Education is an example of an industry ready for disruption.
- Education (especially higher education) is an example of an industry attempting to create false scarcity which will be unable to withstand the technological provision of abundance.
- The english speaking world alone has a million schools with millions of teachers teaching the same thing every day.
- Technology can replace this wasteful duplication – giving all children access to all the education they can consume.
- Higher education aims at gouging people with a scarcity-based model that is redundant.
- Hiring corporations will change their recruitment practices to hire smart students prior to university and educate them internally. After a couple of years they’ll have both practical knowledge and an understanding of firm culture, making them extra-valuable employees.
- It will be a modern version of apprenticeship.
Healthcare is another.
- Patients already prefer ChatGPT to their regular doctor visit.
- ChatGPT answers unlimited questions and isn’t trying to get rid of you for the next patient.
- Access is 24 hours a day and there’s no need for an appointment – no need to spend 2 hours traveling and waiting for a 10-minute appointment.

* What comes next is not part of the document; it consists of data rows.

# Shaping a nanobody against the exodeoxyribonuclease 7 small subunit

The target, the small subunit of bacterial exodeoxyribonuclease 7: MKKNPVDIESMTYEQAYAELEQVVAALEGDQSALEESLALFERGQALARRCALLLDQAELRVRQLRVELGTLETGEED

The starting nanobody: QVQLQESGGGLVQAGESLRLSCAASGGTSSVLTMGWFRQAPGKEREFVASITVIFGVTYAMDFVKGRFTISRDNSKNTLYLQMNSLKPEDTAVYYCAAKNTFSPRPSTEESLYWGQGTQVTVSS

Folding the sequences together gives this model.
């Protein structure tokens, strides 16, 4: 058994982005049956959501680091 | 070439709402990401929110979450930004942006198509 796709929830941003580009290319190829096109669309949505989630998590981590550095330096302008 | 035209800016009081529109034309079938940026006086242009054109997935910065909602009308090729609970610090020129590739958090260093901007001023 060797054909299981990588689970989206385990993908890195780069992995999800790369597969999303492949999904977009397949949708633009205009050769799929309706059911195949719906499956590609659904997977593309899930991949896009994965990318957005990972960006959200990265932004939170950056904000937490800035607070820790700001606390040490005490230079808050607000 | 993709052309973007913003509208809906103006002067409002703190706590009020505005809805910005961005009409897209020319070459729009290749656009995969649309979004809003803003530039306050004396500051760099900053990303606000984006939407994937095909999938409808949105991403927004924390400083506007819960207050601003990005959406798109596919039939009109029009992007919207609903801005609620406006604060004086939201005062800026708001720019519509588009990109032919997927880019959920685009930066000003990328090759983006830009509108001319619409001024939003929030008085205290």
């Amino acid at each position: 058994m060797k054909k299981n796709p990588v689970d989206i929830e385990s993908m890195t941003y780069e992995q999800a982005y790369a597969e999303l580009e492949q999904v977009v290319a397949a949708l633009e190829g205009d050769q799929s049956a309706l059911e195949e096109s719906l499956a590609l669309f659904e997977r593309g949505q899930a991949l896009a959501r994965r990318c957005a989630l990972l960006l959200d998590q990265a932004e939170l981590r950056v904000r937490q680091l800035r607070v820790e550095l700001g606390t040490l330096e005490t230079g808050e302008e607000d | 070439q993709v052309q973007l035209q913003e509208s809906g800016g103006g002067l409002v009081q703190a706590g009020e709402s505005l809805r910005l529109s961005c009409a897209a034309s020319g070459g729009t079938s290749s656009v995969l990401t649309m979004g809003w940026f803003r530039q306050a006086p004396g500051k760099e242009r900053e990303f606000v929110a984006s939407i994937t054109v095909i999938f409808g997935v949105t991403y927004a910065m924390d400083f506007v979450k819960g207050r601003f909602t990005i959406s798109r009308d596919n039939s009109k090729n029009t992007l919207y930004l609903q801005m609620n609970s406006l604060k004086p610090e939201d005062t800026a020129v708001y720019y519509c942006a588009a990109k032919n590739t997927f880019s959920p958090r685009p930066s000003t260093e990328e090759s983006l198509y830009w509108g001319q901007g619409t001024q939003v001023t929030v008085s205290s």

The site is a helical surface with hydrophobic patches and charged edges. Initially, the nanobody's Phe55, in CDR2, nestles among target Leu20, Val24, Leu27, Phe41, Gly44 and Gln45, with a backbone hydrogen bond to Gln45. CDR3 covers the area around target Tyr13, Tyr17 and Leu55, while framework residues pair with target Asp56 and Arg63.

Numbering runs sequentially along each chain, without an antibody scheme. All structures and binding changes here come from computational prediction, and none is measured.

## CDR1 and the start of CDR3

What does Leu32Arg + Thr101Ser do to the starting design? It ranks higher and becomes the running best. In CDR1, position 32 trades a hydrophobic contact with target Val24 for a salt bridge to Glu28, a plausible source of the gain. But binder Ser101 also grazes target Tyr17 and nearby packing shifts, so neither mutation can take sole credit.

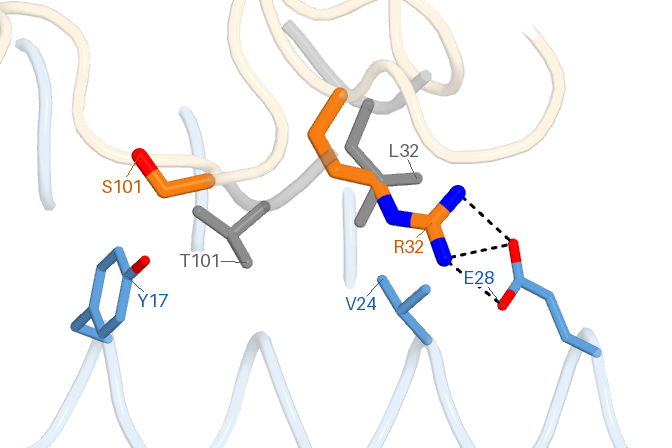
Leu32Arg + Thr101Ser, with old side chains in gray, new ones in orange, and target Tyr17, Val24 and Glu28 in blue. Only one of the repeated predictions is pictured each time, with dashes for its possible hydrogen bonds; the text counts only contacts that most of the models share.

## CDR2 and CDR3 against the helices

- Eventually, AI will disrupt the pharmaceutical industry too – most pharmaceuticals are just a reverse engineering of something that exists in nature, in plants, and AI will give access to this information.
Accelerating technology produces deflation; central bank money printing offsets it.
- Technology always brings cost reductions; as it becomes a great part of the economy, this will be deflationary.
- But we have a debt system, and deflation can be disruptive in this context: less cash available to pay debt.
- Government central banks should increase money printing to address this problem.
- Since demand for the dematerialized products of technological acceleration can grow to infinity, central banks will need to increase money printing far beyond its level today.
AI should pay taxes, not humans.
- Governments cause the biggest problems for the new technological era through their fiscal behavior.
- They spend more and more on the low tech welfare state, and they use taxation of productive human beings to pay for it.
- But if AI can replace human workers, then AI should pay the taxes.
- Eventually technology will replace the welfare state. Many services are already free in the technology realm, or paid for indirectly through pure exposure to advertising.
- Google already provides free food and access to wellness services for its employees.
- Governments build power over citizens with the income tax model and will be reluctant to cede it.
- But they won’t be able to hide their colossally wasteful inefficiency from citizens who are familiar with tech services.